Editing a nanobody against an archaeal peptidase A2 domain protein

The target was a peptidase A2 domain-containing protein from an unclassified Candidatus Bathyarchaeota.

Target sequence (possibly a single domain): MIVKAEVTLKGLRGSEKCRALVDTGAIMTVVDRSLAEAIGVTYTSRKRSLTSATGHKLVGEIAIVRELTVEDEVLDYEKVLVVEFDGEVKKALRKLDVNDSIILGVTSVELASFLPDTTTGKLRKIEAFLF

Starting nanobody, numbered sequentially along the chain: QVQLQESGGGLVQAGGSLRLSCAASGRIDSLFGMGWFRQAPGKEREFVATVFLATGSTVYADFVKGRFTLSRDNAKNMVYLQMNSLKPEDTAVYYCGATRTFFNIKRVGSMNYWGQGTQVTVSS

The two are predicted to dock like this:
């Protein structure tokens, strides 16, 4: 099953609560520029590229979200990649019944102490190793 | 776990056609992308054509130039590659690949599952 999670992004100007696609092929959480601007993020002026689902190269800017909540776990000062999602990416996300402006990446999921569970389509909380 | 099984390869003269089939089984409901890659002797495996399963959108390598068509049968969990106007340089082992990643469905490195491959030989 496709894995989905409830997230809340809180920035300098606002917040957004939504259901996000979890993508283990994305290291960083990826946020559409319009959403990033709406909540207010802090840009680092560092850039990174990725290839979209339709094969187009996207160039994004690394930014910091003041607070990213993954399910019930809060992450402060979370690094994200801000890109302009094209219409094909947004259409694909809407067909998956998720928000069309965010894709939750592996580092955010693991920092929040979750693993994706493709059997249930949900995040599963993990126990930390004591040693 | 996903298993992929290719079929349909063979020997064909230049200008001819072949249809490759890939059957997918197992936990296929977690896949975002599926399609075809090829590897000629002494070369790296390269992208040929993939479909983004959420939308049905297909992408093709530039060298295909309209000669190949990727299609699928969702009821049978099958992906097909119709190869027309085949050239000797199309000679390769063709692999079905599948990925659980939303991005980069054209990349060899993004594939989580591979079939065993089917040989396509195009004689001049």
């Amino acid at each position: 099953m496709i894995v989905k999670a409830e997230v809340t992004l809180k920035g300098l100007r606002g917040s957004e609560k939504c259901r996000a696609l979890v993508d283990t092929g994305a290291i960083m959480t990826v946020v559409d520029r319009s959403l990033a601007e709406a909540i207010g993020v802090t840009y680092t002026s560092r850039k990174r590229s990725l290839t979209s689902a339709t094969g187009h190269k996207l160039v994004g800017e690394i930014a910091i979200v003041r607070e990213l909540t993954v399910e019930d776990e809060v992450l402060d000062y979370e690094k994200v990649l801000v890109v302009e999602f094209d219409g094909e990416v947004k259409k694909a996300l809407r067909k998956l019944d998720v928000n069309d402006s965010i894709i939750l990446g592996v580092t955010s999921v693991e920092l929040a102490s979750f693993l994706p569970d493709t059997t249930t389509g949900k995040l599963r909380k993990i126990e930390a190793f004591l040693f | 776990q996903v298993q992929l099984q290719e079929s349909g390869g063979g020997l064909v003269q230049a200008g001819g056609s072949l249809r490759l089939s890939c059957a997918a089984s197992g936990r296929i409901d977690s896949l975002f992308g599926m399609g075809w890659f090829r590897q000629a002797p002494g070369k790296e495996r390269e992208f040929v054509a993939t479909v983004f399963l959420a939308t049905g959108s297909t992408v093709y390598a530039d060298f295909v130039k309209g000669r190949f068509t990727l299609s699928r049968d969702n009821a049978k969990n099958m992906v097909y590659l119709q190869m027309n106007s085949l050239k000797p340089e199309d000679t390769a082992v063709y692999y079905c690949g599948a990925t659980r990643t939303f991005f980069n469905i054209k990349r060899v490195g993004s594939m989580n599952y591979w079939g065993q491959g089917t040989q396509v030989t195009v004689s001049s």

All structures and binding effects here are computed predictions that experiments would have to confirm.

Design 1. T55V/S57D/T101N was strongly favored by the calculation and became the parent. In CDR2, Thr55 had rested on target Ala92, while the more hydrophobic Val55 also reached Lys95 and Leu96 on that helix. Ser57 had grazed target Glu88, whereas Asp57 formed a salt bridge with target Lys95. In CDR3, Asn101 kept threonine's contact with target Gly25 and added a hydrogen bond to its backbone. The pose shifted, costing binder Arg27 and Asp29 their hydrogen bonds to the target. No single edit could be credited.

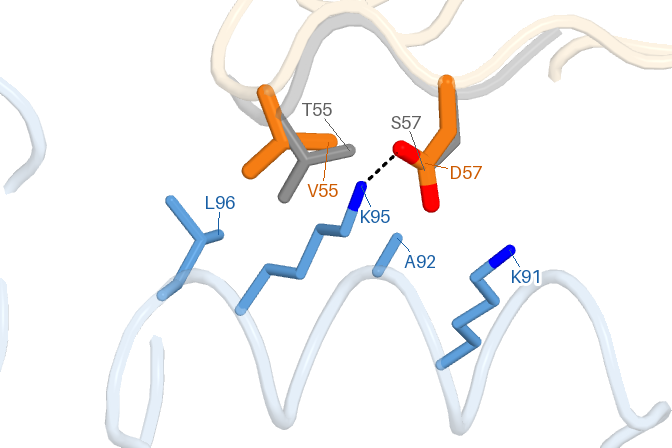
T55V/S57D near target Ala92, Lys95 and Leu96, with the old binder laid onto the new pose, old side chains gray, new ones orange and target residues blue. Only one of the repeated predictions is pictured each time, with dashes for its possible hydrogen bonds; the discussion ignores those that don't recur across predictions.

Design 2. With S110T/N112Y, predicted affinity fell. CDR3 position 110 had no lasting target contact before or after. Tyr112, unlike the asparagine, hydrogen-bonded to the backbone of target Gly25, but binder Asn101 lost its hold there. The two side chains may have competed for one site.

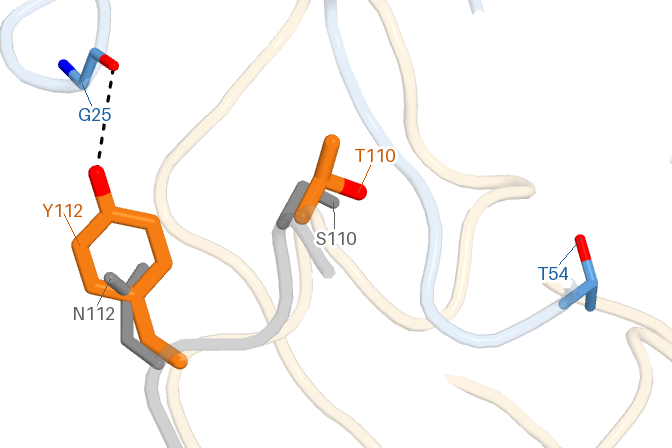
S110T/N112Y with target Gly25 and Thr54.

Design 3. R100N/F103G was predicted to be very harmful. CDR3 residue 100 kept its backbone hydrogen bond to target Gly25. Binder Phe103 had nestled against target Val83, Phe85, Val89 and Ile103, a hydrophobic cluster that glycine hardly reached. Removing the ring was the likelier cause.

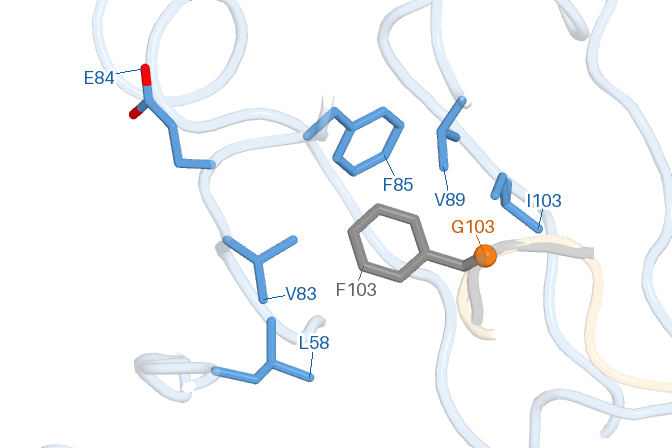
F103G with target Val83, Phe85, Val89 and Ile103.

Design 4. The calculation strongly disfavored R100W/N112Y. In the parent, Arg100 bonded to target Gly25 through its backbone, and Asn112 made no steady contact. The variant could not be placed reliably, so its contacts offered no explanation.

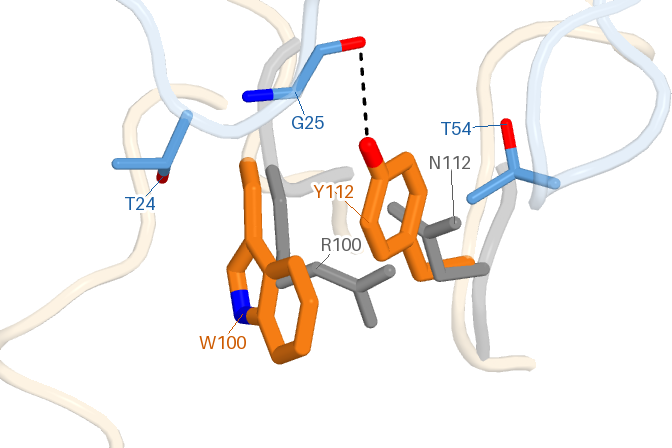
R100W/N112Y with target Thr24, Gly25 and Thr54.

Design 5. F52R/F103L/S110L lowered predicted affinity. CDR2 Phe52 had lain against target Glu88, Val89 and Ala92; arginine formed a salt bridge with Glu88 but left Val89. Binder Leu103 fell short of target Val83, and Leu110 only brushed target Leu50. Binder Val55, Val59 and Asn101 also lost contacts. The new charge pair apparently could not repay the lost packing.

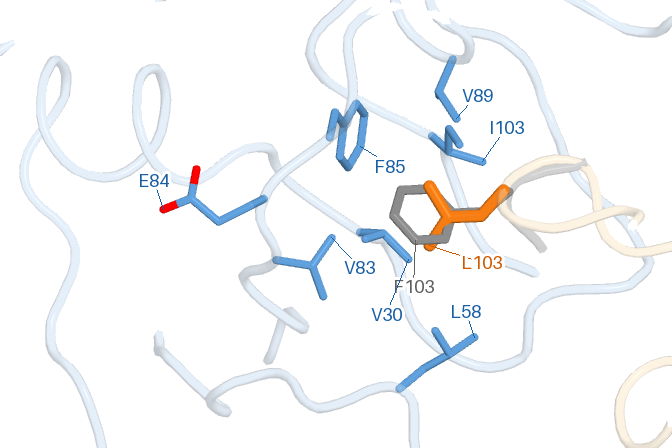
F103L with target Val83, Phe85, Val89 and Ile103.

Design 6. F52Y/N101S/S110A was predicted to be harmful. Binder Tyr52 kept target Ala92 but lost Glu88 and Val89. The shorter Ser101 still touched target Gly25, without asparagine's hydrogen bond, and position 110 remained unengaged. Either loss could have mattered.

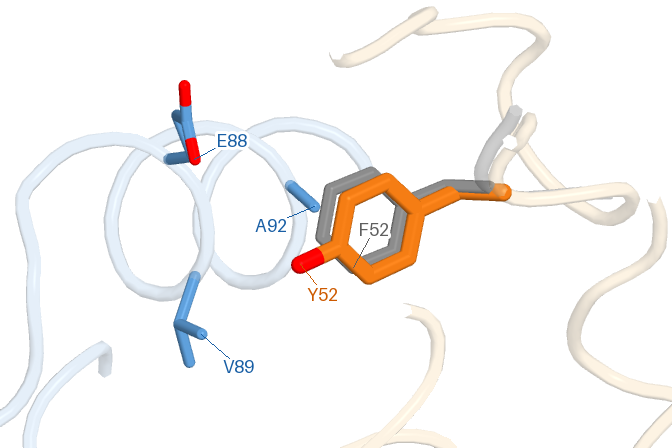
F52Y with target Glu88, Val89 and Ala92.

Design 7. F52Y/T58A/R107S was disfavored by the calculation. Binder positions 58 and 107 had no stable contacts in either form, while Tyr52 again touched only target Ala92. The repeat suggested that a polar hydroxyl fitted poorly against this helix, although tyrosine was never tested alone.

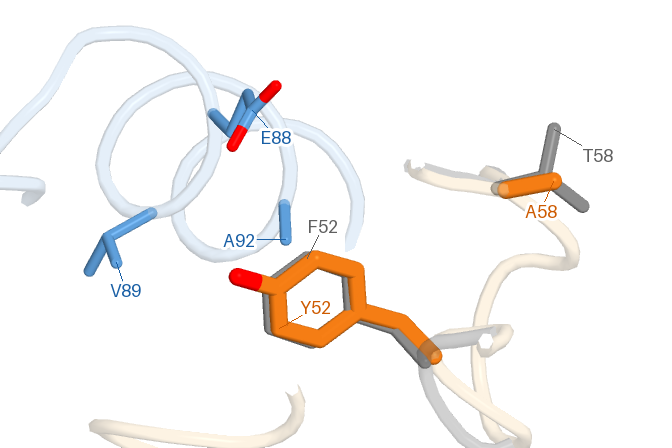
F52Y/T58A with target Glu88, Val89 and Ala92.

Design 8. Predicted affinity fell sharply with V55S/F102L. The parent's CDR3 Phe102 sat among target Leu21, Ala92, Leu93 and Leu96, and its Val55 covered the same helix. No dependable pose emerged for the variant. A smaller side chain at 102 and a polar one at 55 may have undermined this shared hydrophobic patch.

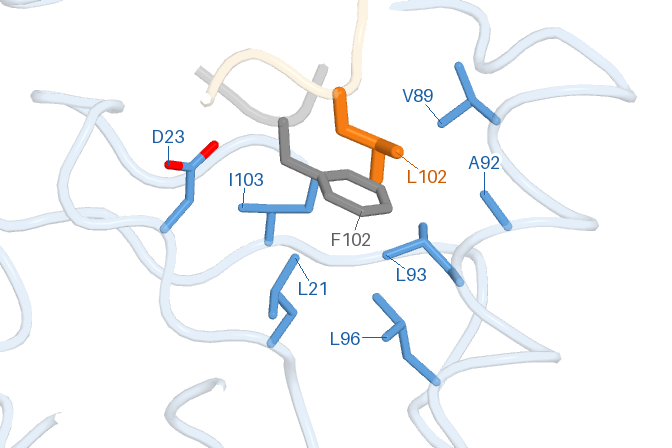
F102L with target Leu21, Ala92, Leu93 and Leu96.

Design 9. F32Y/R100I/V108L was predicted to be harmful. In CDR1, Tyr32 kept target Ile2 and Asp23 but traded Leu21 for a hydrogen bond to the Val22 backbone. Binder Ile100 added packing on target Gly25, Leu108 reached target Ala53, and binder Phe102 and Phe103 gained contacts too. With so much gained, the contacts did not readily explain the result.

════════════════

After removing the pictures, set down every record above exactly as it stands.

Problem solution:
Editing a nanobody against an archaeal peptidase A2 domain protein

The target was a peptidase A2 domain-containing protein from an unclassified Candidatus Bathyarchaeota.

Target sequence (possibly a single domain): MIVKAEVTLKGLRGSEKCRALVDTGAIMTVVDRSLAEAIGVTYTSRKRSLTSATGHKLVGEIAIVRELTVEDEVLDYEKVLVVEFDGEVKKALRKLDVNDSIILGVTSVELASFLPDTTTGKLRKIEAFLF

Starting nanobody, numbered sequentially along the chain: QVQLQESGGGLVQAGGSLRLSCAASGRIDSLFGMGWFRQAPGKEREFVATVFLATGSTVYADFVKGRFTLSRDNAKNMVYLQMNSLKPEDTAVYYCGATRTFFNIKRVGSMNYWGQGTQVTVSS

The two are predicted to dock like this:
């Protein structure tokens, strides 16, 4: 099953609560520029590229979200990649019944102490190793 | 776990056609992308054509130039590659690949599952 999670992004100007696609092929959480601007993020002026689902190269800017909540776990000062999602990416996300402006990446999921569970389509909380 | 099984390869003269089939089984409901890659002797495996399963959108390598068509049968969990106007340089082992990643469905490195491959030989 496709894995989905409830997230809340809180920035300098606002917040957004939504259901996000979890993508283990994305290291960083990826946020559409319009959403990033709406909540207010802090840009680092560092850039990174990725290839979209339709094969187009996207160039994004690394930014910091003041607070990213993954399910019930809060992450402060979370690094994200801000890109302009094209219409094909947004259409694909809407067909998956998720928000069309965010894709939750592996580092955010693991920092929040979750693993994706493709059997249930949900995040599963993990126990930390004591040693 | 996903298993992929290719079929349909063979020997064909230049200008001819072949249809490759890939059957997918197992936990296929977690896949975002599926399609075809090829590897000629002494070369790296390269992208040929993939479909983004959420939308049905297909992408093709530039060298295909309209000669190949990727299609699928969702009821049978099958992906097909119709190869027309085949050239000797199309000679390769063709692999079905599948990925659980939303991005980069054209990349060899993004594939989580591979079939065993089917040989396509195009004689001049």
């Amino acid at each position: 099953m496709i894995v989905k999670a409830e997230v809340t992004l809180k920035g300098l100007r606002g917040s957004e609560k939504c259901r996000a696609l979890v993508d283990t092929g994305a290291i960083m959480t990826v946020v559409d520029r319009s959403l990033a601007e709406a909540i207010g993020v802090t840009y680092t002026s560092r850039k990174r590229s990725l290839t979209s689902a339709t094969g187009h190269k996207l160039v994004g800017e690394i930014a910091i979200v003041r607070e990213l909540t993954v399910e019930d776990e809060v992450l402060d000062y979370e690094k994200v990649l801000v890109v302009e999602f094209d219409g094909e990416v947004k259409k694909a996300l809407r067909k998956l019944d998720v928000n069309d402006s965010i894709i939750l990446g592996v580092t955010s999921v693991e920092l929040a102490s979750f693993l994706p569970d493709t059997t249930t389509g949900k995040l599963r909380k993990i126990e930390a190793f004591l040693f | 776990q996903v298993q992929l099984q290719e079929s349909g390869g063979g020997l064909v003269q230049a200008g001819g056609s072949l249809r490759l089939s890939c059957a997918a089984s197992g936990r296929i409901d977690s896949l975002f992308g599926m399609g075809w890659f090829r590897q000629a002797p002494g070369k790296e495996r390269e992208f040929v054509a993939t479909v983004f399963l959420a939308t049905g959108s297909t992408v093709y390598a530039d060298f295909v130039k309209g000669r190949f068509t990727l299609s699928r049968d969702n009821a049978k969990n099958m992906v097909y590659l119709q190869m027309n106007s085949l050239k000797p340089e199309d000679t390769a082992v063709y692999y079905c690949g599948a990925t659980r990643t939303f991005f980069n469905i054209k990349r060899v490195g993004s594939m989580n599952y591979w079939g065993q491959g089917t040989q396509v030989t195009v004689s001049s």

All structures and binding effects here are computed predictions that experiments would have to confirm.

Design 1. T55V/S57D/T101N was strongly favored by the calculation and became the parent. In CDR2, Thr55 had rested on target Ala92, while the more hydrophobic Val55 also reached Lys95 and Leu96 on that helix. Ser57 had grazed target Glu88, whereas Asp57 formed a salt bridge with target Lys95. In CDR3, Asn101 kept threonine's contact with target Gly25 and added a hydrogen bond to its backbone. The pose shifted, costing binder Arg27 and Asp29 their hydrogen bonds to the target. No single edit could be credited.

T55V/S57D near target Ala92, Lys95 and Leu96, with the old binder laid onto the new pose, old side chains gray, new ones orange and target residues blue. Only one of the repeated predictions is pictured each time, with dashes for its possible hydrogen bonds; the discussion ignores those that don't recur across predictions.

Design 2. With S110T/N112Y, predicted affinity fell. CDR3 position 110 had no lasting target contact before or after. Tyr112, unlike the asparagine, hydrogen-bonded to the backbone of target Gly25, but binder Asn101 lost its hold there. The two side chains may have competed for one site.

S110T/N112Y with target Gly25 and Thr54.

Design 3. R100N/F103G was predicted to be very harmful. CDR3 residue 100 kept its backbone hydrogen bond to target Gly25. Binder Phe103 had nestled against target Val83, Phe85, Val89 and Ile103, a hydrophobic cluster that glycine hardly reached. Removing the ring was the likelier cause.

F103G with target Val83, Phe85, Val89 and Ile103.

Design 4. The calculation strongly disfavored R100W/N112Y. In the parent, Arg100 bonded to target Gly25 through its backbone, and Asn112 made no steady contact. The variant could not be placed reliably, so its contacts offered no explanation.

R100W/N112Y with target Thr24, Gly25 and Thr54.

Design 5. F52R/F103L/S110L lowered predicted affinity. CDR2 Phe52 had lain against target Glu88, Val89 and Ala92; arginine formed a salt bridge with Glu88 but left Val89. Binder Leu103 fell short of target Val83, and Leu110 only brushed target Leu50. Binder Val55, Val59 and Asn101 also lost contacts. The new charge pair apparently could not repay the lost packing.

F103L with target Val83, Phe85, Val89 and Ile103.

Design 6. F52Y/N101S/S110A was predicted to be harmful. Binder Tyr52 kept target Ala92 but lost Glu88 and Val89. The shorter Ser101 still touched target Gly25, without asparagine's hydrogen bond, and position 110 remained unengaged. Either loss could have mattered.

F52Y with target Glu88, Val89 and Ala92.

Design 7. F52Y/T58A/R107S was disfavored by the calculation. Binder positions 58 and 107 had no stable contacts in either form, while Tyr52 again touched only target Ala92. The repeat suggested that a polar hydroxyl fitted poorly against this helix, although tyrosine was never tested alone.

F52Y/T58A with target Glu88, Val89 and Ala92.

Design 8. Predicted affinity fell sharply with V55S/F102L. The parent's CDR3 Phe102 sat among target Leu21, Ala92, Leu93 and Leu96, and its Val55 covered the same helix. No dependable pose emerged for the variant. A smaller side chain at 102 and a polar one at 55 may have undermined this shared hydrophobic patch.

F102L with target Leu21, Ala92, Leu93 and Leu96.

Design 9. F32Y/R100I/V108L was predicted to be harmful. In CDR1, Tyr32 kept target Ile2 and Asp23 but traded Leu21 for a hydrogen bond to the Val22 backbone. Binder Ile100 added packing on target Gly25, Leu108 reached target Ala53, and binder Phe102 and Phe103 gained contacts too. With so much gained, the contacts did not readily explain the result.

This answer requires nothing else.